Un individuo de mal carácter, le dijo: “Te daré limosna, si logras convencerme.” “Si yo fuera capaz de persuadirte –contestó Diógenes- te persuadiría de que te ahorcaras.”
Platón había definido al hombre como animal bípedo implume, definición que obtuvo gran fama. Diógenes desplumó un gallo y lo introdujo en la escuela: “Acá está el hombre de Platón”.
A quien le dijo: “Muchos se ríen de ti”, le contestó: “Pero yo me tomo en serio”.
Un hombre lee en voz alta un texto larguísimo; Diógenes, que está cerca de él, ve que falta poco para que termine y vocifera al grupo que escucha: “Aleluya, amigos, por fin diviso la orilla”.
Diógenes estimaba que sólo puede ser dueño de sí mismo quien toma a la sabiduría como única moneda, y que solo es pobre quien desea más de lo que puede adquirir.
Despreciaba también la mayoría de los placeres mundanos, afirmando que los hombres obedecen a sus deseos como los esclavos a sus amos; del amor sostenía que era "el negocio de los ociosos”.
Despreciaba a los letrados de su época por recitar los sufrimientos de Ulises, tal y como fueron relatados por Homero, pero que no atendían a los sufrimientos de sus propios conciudadanos. Criticó también a los oradores que predicaban la verdad, pero no la practicaban.
Se lo considera el padre del cosmopolitismo, porque afirmaba que era ciudadano del mundo.

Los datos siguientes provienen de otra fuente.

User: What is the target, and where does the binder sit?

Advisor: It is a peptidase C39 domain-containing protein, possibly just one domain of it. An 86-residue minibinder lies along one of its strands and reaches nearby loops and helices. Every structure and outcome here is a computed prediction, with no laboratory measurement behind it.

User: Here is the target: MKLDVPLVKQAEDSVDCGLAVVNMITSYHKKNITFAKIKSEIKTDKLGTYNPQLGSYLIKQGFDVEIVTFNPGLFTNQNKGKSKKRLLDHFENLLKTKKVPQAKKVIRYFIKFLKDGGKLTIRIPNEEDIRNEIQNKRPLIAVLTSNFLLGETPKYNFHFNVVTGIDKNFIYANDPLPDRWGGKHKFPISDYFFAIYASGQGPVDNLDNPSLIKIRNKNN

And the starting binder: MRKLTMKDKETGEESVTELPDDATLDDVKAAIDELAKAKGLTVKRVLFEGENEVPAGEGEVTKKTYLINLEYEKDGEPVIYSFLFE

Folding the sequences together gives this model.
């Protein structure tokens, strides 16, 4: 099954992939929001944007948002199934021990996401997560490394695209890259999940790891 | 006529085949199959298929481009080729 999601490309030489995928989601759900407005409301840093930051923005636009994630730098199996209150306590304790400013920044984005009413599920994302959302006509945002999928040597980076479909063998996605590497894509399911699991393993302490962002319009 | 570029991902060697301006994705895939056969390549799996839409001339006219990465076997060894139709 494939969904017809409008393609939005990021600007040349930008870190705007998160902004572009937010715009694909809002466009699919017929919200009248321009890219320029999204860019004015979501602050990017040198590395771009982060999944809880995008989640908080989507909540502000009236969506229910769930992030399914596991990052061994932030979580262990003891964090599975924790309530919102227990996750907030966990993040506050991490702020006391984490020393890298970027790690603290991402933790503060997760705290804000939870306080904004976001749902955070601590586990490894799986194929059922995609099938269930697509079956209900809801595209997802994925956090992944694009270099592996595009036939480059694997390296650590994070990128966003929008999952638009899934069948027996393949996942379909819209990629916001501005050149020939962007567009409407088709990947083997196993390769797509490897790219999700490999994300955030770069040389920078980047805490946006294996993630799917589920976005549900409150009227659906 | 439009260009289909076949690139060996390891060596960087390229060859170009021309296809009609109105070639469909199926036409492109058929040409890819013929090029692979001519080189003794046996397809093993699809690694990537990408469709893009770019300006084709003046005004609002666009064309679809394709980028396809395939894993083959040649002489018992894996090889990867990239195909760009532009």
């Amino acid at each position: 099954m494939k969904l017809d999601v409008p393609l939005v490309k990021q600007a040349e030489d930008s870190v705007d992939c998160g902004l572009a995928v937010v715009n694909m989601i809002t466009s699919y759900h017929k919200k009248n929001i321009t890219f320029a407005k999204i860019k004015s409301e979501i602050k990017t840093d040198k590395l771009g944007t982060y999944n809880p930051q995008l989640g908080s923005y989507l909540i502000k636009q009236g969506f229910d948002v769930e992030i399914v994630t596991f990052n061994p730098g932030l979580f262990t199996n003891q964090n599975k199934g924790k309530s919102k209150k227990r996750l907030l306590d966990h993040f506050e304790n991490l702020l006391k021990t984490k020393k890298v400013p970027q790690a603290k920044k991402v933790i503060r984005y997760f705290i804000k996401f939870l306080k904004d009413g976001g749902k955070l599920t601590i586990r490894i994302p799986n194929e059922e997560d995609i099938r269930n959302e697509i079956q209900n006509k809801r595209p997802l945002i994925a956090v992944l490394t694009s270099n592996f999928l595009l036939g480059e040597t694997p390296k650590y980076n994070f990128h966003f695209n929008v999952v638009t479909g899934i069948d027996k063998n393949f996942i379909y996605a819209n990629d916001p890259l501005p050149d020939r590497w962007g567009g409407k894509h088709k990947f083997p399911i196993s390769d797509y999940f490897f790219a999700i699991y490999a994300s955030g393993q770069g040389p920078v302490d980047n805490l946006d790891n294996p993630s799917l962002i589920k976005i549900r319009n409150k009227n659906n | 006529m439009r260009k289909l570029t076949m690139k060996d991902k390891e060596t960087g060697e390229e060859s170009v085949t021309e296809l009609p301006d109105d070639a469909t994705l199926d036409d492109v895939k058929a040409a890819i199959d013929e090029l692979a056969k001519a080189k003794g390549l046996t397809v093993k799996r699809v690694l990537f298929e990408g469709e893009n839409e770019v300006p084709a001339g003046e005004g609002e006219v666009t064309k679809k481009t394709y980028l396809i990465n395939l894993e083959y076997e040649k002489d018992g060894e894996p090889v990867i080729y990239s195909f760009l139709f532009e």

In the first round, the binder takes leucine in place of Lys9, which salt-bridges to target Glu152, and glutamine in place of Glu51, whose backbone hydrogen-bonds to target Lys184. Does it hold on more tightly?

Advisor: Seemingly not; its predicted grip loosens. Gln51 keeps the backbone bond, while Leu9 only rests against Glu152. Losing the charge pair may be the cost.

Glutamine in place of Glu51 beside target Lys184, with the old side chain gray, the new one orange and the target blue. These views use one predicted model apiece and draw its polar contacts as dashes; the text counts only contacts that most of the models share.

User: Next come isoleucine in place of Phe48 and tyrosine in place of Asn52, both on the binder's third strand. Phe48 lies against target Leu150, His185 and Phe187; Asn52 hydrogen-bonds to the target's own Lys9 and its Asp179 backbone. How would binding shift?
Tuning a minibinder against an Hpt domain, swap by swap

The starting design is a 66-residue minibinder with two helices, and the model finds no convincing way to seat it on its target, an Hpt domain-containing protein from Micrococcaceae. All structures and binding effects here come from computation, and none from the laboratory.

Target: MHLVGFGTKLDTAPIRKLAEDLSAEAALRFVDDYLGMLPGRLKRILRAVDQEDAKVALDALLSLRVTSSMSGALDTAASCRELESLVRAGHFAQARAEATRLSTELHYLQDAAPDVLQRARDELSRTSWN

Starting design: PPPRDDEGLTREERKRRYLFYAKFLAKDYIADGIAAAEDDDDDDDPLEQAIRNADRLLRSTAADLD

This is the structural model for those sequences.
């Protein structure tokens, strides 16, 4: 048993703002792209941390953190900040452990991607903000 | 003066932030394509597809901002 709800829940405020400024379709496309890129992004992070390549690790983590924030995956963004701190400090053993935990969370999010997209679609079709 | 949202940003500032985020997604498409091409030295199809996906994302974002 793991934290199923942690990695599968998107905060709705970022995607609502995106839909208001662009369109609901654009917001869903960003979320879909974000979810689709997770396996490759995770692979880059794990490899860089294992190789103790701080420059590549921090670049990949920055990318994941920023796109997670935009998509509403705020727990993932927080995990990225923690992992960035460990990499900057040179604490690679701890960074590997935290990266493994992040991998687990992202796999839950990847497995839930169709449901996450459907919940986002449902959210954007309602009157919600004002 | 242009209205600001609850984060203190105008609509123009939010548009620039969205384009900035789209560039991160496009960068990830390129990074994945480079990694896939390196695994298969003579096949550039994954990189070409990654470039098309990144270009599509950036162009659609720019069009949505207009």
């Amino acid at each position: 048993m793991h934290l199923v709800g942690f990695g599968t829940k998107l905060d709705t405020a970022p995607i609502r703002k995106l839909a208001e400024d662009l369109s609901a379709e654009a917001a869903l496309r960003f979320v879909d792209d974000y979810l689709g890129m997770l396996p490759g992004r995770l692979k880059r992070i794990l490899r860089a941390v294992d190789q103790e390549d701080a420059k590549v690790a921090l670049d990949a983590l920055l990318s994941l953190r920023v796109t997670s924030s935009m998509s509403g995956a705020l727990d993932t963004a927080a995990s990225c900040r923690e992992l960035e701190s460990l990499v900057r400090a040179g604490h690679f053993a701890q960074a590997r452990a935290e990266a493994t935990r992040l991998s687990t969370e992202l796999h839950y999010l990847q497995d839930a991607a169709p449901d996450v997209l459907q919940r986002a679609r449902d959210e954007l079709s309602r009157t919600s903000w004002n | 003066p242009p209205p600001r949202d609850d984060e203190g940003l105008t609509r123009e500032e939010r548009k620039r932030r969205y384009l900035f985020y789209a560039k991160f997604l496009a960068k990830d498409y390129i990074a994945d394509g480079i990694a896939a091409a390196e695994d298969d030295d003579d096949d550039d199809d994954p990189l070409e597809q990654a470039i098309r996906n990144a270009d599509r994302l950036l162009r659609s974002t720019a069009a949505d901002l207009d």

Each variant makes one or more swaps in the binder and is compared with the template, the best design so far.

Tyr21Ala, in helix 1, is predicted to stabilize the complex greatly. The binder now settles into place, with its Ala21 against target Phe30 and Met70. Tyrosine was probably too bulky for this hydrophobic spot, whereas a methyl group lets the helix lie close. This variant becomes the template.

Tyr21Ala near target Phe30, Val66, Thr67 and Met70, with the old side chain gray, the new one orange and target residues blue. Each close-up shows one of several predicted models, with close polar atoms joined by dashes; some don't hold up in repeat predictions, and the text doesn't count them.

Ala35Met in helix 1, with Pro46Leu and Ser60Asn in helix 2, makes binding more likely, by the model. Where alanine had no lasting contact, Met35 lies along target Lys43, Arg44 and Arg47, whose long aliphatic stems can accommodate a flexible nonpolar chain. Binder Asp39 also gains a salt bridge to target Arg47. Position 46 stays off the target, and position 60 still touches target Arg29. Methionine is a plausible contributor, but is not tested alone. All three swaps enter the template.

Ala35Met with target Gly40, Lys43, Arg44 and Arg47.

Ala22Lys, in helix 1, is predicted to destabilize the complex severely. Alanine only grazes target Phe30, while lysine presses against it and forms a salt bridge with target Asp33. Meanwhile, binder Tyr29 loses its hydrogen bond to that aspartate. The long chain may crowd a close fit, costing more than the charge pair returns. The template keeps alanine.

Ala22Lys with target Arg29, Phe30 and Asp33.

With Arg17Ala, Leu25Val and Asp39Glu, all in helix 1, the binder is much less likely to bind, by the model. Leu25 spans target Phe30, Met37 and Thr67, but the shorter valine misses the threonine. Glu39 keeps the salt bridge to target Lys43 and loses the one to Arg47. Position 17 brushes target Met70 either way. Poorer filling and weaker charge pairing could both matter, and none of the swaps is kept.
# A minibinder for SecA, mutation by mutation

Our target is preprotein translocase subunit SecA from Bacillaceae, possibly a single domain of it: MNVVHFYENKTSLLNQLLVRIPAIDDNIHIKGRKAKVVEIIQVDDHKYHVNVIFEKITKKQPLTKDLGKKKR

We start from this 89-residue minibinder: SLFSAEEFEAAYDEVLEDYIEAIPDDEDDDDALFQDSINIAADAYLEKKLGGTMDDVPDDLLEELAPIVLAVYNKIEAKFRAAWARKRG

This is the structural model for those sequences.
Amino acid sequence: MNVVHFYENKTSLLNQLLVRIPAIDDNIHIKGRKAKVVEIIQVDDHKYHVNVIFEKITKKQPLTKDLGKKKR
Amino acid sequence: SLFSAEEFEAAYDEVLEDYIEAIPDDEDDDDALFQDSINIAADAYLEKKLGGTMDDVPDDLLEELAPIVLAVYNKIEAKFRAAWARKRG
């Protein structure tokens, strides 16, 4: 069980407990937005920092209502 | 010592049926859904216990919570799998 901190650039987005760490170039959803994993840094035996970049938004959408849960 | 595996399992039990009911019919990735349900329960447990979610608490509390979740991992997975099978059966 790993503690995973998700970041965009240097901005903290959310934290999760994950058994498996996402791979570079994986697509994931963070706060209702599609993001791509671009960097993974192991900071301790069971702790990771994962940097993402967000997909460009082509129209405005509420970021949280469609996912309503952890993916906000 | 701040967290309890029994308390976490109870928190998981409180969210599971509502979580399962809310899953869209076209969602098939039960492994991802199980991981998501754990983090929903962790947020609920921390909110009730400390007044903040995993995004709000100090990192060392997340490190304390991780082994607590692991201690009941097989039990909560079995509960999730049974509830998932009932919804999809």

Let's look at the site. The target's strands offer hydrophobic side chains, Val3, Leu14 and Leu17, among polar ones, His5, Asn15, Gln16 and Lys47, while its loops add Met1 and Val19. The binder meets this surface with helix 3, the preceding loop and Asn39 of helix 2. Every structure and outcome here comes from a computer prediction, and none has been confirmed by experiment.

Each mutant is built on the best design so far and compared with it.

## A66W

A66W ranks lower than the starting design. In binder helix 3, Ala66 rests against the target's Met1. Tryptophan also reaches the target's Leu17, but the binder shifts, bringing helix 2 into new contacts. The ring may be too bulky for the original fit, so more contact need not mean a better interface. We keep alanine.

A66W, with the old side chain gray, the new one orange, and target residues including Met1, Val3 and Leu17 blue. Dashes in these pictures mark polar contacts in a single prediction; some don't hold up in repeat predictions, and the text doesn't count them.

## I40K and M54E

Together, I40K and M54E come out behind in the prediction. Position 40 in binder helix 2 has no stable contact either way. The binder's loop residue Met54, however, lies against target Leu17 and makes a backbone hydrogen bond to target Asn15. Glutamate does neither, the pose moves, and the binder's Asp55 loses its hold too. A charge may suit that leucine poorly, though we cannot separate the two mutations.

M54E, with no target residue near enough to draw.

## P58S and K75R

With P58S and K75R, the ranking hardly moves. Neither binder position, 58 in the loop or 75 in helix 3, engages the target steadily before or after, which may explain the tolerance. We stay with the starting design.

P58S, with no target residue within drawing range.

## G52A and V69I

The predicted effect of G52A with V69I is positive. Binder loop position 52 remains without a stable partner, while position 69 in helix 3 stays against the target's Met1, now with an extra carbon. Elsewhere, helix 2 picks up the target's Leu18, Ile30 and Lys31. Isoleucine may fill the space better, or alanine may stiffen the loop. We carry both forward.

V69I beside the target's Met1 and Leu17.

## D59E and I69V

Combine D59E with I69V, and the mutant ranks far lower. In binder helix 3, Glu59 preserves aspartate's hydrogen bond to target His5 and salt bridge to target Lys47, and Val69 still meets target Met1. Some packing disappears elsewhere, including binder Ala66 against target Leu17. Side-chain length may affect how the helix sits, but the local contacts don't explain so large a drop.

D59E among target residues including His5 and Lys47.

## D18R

Murió en el año 327 a.C. Algunos afirman que por las mordeduras de un perro; otros, por una intoxicación con carne de pulpo cruda; y otros, que se suicidó conteniendo la respiración.

Poco importa si el relato de Laercio corresponde o no a una verdad histórica; su valor reside en el testimonio de una forma de ver el mundo y el alma de los hombres que lo habitan.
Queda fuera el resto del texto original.